Miners amongst the biggest gainers

The resignation of Jacob Zuma has boosted dual-listed stocks this morning with both Anglo American and Old Mutual making strong gains. Old Mutual is in fact the biggest riser of all UK blue-chips and higher by almost 4% after Zuma finally bowed to pressure and stood down from his position as President. Whilst the majority of stocks on the benchmark are moving higher there are also some notable decliners with Standard Life Aberdeen dropping nearly 5% after the asset manager announced that it would lose its biggest clients. Lloyds Banking Group have decided to terminate a contract for the recently merged group to manage £109B of assets for the bank’s Scottish Widows insurance business. The arrangement represented almost 17% of Standard Life’s £646B total assets under management, but due to the lower margins involved this only accounted for approximately 5% of last year’s revenues.

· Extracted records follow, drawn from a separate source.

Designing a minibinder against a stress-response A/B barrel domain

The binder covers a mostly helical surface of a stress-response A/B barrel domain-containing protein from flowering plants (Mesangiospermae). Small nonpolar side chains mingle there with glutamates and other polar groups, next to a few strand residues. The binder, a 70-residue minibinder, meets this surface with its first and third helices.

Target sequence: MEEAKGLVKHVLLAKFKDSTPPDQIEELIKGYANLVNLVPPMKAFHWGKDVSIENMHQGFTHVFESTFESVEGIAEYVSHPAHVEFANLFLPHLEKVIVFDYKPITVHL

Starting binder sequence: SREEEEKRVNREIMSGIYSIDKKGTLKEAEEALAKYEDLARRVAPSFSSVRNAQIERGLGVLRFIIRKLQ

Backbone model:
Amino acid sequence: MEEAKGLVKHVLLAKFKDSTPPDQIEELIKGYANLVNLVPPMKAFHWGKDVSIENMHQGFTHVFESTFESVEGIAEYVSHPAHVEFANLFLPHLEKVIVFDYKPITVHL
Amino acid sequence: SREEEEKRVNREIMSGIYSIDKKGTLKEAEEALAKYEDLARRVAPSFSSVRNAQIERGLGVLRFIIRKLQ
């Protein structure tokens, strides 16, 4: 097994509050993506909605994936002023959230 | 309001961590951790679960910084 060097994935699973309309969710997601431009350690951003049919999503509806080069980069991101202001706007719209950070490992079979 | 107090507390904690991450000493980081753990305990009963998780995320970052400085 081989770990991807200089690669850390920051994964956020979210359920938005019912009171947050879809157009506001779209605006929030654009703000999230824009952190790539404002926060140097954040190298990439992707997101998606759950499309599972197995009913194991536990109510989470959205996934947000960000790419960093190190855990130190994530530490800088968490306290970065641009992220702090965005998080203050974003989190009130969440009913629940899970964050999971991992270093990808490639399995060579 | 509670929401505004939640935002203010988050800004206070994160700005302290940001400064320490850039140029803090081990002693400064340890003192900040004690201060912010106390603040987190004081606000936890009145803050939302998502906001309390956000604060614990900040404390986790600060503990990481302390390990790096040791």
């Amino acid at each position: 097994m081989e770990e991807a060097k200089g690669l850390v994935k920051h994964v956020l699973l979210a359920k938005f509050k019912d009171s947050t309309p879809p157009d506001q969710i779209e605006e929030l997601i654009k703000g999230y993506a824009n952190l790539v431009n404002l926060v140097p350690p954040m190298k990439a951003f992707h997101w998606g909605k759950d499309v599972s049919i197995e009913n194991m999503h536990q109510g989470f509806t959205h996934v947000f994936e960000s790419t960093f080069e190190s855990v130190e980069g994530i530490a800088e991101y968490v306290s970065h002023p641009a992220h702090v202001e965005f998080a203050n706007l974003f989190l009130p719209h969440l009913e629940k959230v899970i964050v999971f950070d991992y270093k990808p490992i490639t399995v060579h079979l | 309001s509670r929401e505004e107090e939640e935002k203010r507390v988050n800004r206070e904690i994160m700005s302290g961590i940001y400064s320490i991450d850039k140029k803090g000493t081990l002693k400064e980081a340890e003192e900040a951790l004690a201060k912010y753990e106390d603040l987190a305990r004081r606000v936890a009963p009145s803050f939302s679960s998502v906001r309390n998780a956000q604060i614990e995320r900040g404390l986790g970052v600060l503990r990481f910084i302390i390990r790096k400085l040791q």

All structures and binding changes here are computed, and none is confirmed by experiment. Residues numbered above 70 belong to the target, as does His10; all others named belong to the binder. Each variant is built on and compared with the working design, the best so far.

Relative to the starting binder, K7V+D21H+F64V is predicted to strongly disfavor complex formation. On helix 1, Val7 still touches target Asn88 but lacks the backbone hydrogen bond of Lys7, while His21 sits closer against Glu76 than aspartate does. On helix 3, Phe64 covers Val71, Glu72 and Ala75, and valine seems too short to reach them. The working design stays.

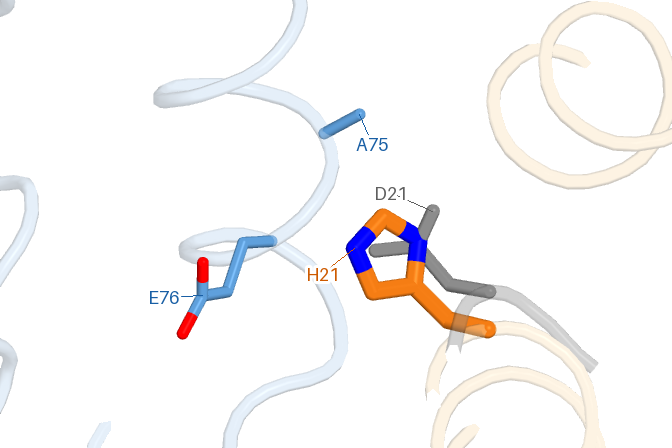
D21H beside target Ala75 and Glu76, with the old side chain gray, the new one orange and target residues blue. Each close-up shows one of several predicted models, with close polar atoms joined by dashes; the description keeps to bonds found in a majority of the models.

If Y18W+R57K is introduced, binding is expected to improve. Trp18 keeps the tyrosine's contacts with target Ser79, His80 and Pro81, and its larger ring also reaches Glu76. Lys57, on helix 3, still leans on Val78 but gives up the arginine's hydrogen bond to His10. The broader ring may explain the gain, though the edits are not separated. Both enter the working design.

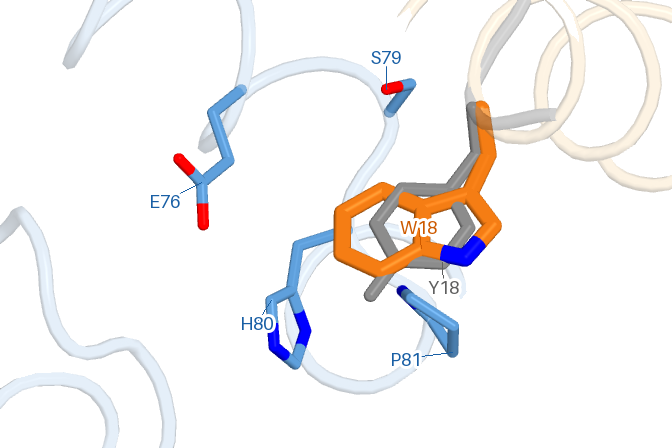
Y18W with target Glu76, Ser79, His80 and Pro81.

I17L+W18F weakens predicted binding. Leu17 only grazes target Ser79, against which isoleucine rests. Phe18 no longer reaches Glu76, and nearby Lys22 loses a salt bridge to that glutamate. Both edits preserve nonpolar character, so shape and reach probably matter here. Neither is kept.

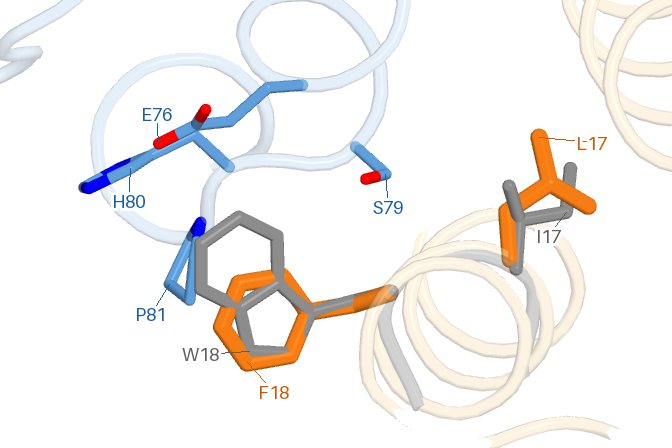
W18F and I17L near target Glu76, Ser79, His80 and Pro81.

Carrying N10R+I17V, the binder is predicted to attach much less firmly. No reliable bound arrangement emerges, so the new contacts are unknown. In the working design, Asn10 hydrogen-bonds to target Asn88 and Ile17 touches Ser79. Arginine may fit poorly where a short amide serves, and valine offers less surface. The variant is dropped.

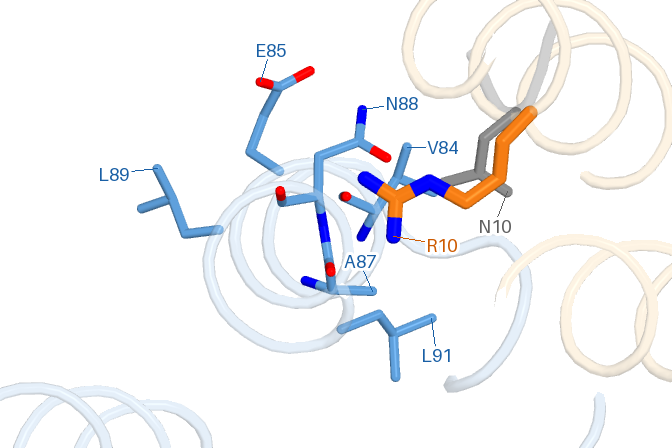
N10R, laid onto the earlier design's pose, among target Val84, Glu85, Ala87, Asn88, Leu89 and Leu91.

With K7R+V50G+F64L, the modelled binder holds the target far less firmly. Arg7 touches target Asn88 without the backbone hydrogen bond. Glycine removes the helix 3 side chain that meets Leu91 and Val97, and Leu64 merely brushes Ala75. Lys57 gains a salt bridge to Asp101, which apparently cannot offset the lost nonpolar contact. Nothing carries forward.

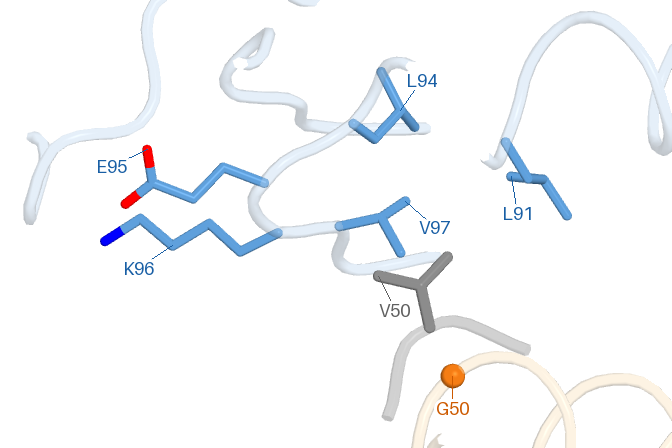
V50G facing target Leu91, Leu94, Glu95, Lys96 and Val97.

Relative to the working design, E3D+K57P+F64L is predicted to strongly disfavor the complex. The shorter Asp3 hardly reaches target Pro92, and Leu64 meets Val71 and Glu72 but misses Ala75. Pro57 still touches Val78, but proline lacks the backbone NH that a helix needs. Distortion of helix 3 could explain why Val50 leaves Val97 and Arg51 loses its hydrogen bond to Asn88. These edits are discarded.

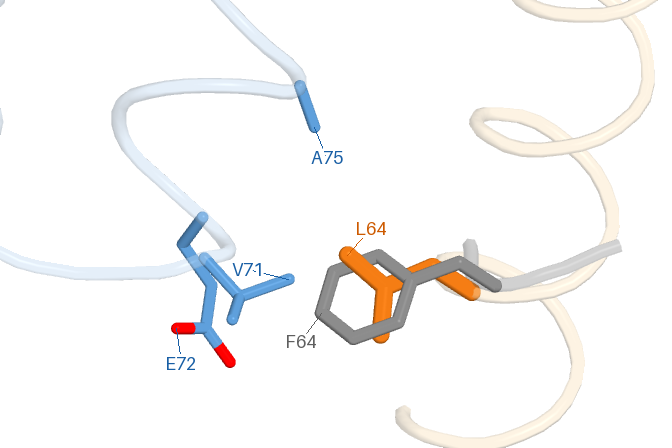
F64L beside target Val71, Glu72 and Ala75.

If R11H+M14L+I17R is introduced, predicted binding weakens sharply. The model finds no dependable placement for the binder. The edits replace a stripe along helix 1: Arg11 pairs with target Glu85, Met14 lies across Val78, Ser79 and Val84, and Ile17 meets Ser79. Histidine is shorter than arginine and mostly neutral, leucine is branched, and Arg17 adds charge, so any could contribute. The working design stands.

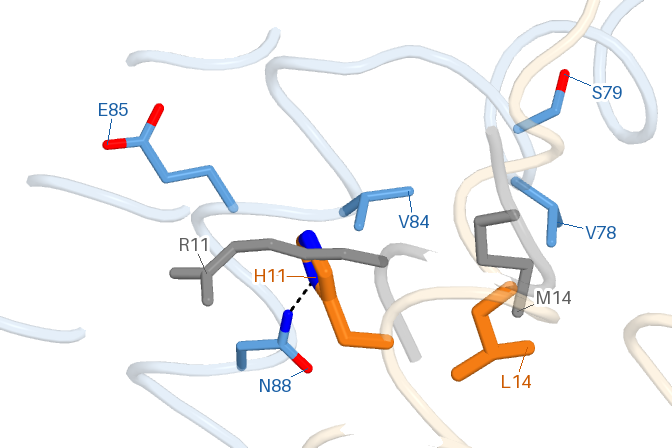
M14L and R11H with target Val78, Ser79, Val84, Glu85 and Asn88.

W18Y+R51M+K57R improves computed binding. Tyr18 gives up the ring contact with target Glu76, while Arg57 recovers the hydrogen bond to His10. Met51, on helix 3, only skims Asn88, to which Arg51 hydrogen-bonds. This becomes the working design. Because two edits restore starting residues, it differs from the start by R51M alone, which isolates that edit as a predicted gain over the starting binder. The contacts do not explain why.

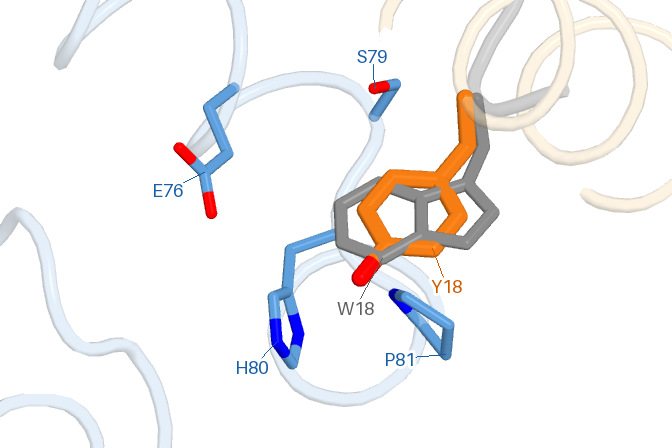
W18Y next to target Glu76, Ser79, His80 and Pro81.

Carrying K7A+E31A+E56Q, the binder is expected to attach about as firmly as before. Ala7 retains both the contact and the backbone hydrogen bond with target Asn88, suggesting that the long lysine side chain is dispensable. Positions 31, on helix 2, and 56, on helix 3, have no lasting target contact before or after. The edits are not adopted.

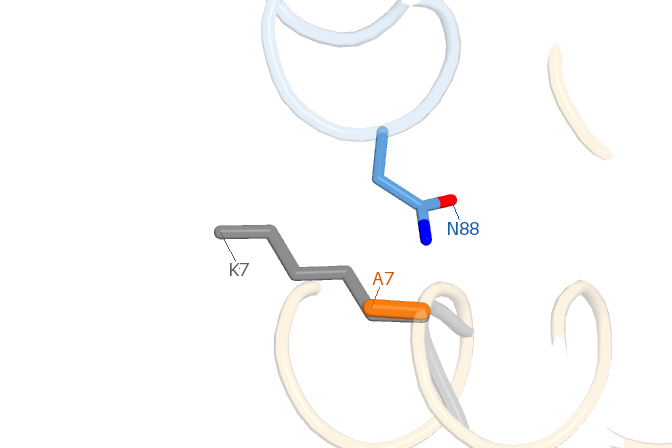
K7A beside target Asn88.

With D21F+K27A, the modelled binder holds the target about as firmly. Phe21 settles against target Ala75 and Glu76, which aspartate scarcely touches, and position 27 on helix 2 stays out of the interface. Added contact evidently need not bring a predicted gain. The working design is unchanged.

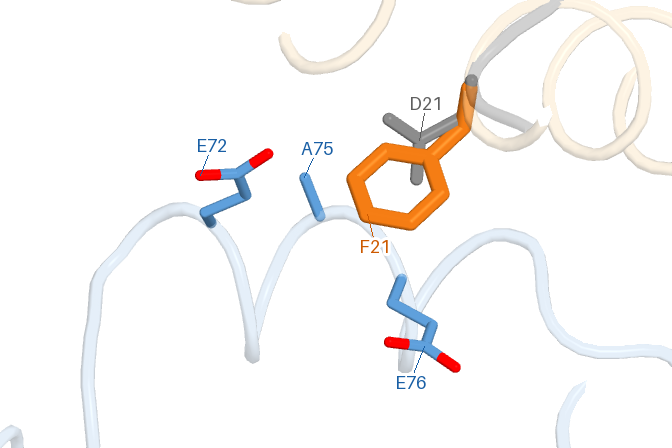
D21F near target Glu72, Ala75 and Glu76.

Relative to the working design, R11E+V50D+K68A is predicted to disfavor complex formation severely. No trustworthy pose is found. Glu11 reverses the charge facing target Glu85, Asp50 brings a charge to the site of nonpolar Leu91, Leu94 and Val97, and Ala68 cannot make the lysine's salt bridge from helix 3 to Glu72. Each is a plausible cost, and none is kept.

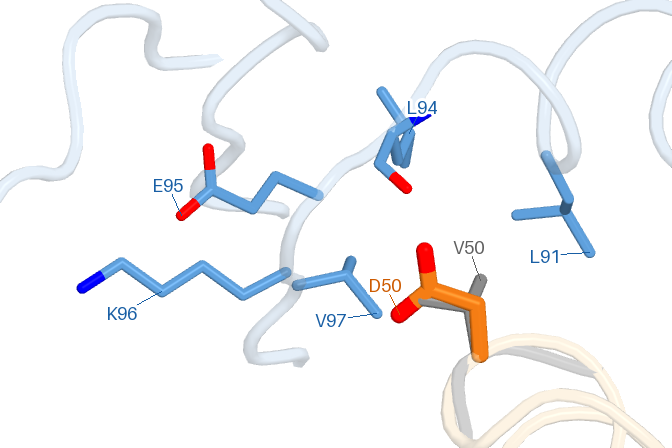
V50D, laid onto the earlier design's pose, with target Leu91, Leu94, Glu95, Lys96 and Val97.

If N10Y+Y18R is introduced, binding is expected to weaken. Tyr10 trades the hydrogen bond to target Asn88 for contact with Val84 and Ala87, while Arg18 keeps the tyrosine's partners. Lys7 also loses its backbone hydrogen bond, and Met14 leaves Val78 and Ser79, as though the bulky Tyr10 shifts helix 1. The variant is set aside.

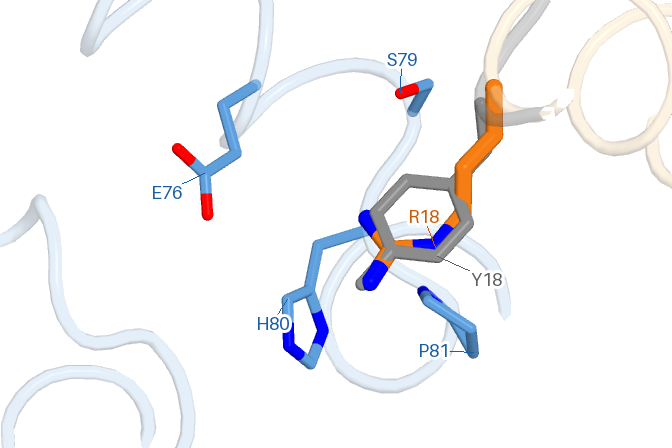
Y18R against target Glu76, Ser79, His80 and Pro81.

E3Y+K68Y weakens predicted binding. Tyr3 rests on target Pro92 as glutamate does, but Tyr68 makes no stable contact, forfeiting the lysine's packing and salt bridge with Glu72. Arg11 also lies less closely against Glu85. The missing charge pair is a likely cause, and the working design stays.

Oil on course for biggest two-day rally in almost 3 months

The price of oil has made a fairly strong move higher in recent trade with a smaller than expected rise in US inventories sparking the move. With Brent crude futures currently higher by more than 3% in the past couple of days the market is on track for tis largest 2-day gain since November. However these gains should be put in context, and the broader picture remains less favourable for the market with last week seeing the largest drop in two years with declines of around 8%. US production continues to rise and with the latest rig count figures showing a sharp increase there is a growing feeling that more supply will hit the market in the coming months, dampening the impact of the OPEC-led supply cuts, and acting as a downward force on price going forward.